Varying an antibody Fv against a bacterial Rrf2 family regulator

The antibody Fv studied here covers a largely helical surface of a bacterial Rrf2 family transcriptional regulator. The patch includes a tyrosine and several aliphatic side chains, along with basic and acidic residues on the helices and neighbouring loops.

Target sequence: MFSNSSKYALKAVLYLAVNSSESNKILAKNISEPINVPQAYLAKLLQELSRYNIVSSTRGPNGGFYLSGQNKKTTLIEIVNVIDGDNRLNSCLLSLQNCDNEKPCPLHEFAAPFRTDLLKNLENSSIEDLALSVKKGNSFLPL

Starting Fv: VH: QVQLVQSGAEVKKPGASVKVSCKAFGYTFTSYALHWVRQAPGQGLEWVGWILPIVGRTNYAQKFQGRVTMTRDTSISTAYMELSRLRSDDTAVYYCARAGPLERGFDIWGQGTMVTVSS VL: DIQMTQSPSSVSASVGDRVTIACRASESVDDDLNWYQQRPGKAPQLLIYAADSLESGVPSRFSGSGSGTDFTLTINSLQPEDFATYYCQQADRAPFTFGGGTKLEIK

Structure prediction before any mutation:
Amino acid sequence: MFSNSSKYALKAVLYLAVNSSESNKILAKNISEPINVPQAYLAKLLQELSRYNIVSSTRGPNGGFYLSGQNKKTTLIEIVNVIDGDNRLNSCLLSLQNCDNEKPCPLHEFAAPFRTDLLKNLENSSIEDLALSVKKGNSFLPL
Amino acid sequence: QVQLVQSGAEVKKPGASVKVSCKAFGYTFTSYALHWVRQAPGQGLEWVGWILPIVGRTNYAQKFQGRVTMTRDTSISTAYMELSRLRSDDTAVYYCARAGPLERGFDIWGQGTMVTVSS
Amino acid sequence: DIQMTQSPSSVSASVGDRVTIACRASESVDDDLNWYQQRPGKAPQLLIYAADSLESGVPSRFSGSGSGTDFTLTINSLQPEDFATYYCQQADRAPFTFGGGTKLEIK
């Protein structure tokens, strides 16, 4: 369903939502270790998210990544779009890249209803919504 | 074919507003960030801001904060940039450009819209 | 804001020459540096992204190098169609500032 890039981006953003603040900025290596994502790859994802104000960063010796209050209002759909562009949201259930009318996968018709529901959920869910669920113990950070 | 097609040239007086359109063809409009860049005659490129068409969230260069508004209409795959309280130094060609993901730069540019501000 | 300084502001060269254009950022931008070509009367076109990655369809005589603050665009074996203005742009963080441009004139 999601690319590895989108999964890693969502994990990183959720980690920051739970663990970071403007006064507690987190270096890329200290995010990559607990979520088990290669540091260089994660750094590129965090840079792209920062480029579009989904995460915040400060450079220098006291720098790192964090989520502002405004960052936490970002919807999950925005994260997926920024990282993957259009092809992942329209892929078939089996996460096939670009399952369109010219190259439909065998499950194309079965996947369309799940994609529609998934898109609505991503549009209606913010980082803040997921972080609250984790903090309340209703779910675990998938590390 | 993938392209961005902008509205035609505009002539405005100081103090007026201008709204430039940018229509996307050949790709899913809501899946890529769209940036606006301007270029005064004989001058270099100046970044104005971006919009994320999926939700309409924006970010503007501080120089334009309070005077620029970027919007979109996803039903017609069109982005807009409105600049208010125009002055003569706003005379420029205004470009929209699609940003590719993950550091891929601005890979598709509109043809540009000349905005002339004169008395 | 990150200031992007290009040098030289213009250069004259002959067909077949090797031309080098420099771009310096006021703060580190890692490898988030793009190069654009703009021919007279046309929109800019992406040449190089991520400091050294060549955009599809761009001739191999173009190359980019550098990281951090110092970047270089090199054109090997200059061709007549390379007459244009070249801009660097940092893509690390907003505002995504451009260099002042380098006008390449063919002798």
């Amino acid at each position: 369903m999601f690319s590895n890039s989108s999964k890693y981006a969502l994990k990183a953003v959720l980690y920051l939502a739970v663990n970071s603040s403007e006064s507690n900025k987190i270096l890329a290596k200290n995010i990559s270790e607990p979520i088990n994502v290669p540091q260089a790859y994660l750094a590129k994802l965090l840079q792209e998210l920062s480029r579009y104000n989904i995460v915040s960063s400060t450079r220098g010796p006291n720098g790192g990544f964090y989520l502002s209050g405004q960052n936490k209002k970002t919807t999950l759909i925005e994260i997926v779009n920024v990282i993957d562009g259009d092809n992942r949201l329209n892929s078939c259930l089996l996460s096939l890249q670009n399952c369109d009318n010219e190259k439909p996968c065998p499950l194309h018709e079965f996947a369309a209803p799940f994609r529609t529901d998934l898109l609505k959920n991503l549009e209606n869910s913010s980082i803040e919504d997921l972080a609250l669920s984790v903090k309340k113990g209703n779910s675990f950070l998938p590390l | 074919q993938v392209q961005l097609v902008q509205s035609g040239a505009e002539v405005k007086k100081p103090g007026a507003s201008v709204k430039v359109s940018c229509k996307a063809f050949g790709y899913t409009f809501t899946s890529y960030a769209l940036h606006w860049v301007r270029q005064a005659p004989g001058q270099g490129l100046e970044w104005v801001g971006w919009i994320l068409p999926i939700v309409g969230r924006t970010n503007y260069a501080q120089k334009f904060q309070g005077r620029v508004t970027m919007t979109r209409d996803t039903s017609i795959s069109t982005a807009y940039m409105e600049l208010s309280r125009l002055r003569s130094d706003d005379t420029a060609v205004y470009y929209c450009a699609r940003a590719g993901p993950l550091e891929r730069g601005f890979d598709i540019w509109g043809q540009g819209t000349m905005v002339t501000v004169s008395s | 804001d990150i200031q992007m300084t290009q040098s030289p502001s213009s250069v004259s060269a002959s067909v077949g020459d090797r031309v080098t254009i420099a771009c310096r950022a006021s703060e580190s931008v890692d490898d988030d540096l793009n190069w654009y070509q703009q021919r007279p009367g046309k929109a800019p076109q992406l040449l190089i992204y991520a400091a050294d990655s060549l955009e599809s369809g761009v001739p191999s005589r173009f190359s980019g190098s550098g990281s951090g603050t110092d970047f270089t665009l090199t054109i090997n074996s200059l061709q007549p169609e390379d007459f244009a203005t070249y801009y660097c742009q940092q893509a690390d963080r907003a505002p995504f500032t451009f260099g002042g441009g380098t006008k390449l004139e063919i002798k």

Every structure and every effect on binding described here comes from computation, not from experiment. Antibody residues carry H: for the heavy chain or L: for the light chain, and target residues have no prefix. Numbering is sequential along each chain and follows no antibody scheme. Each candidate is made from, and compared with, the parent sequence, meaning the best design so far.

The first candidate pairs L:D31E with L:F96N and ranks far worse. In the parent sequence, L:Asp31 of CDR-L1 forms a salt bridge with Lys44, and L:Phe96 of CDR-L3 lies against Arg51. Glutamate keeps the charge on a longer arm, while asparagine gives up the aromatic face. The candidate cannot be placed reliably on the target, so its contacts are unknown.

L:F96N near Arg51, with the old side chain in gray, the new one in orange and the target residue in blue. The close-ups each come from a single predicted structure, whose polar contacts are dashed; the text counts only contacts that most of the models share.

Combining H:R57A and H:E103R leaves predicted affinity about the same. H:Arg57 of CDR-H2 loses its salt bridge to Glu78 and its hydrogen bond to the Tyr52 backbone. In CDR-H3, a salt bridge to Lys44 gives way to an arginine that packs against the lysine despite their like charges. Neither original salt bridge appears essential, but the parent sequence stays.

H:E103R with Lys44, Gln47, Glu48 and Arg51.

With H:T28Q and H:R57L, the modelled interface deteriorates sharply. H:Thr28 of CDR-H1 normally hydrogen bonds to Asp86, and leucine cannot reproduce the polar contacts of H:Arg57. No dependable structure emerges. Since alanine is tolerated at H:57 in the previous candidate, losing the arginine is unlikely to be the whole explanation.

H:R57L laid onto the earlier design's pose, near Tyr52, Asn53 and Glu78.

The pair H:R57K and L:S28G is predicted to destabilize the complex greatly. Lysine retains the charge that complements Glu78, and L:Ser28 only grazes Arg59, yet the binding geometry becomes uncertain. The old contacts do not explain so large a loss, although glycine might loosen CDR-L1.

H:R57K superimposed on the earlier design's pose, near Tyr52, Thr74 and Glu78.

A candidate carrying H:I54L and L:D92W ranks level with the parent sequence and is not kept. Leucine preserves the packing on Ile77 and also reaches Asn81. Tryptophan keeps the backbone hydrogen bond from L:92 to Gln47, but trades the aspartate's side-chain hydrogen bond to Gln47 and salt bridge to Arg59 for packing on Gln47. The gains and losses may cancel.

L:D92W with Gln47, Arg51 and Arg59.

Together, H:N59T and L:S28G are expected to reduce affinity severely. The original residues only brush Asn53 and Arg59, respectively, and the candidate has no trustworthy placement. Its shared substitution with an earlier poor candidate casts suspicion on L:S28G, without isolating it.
------------------------------------------------
▸ **Required work**:
Please copy out every line in the listing that has the string "pose".

▸ **Output below**:
H:R57L laid onto the earlier design's pose, near Tyr52, Asn53 and Glu78.
H:R57K superimposed on the earlier design's pose, near Tyr52, Thr74 and Glu78.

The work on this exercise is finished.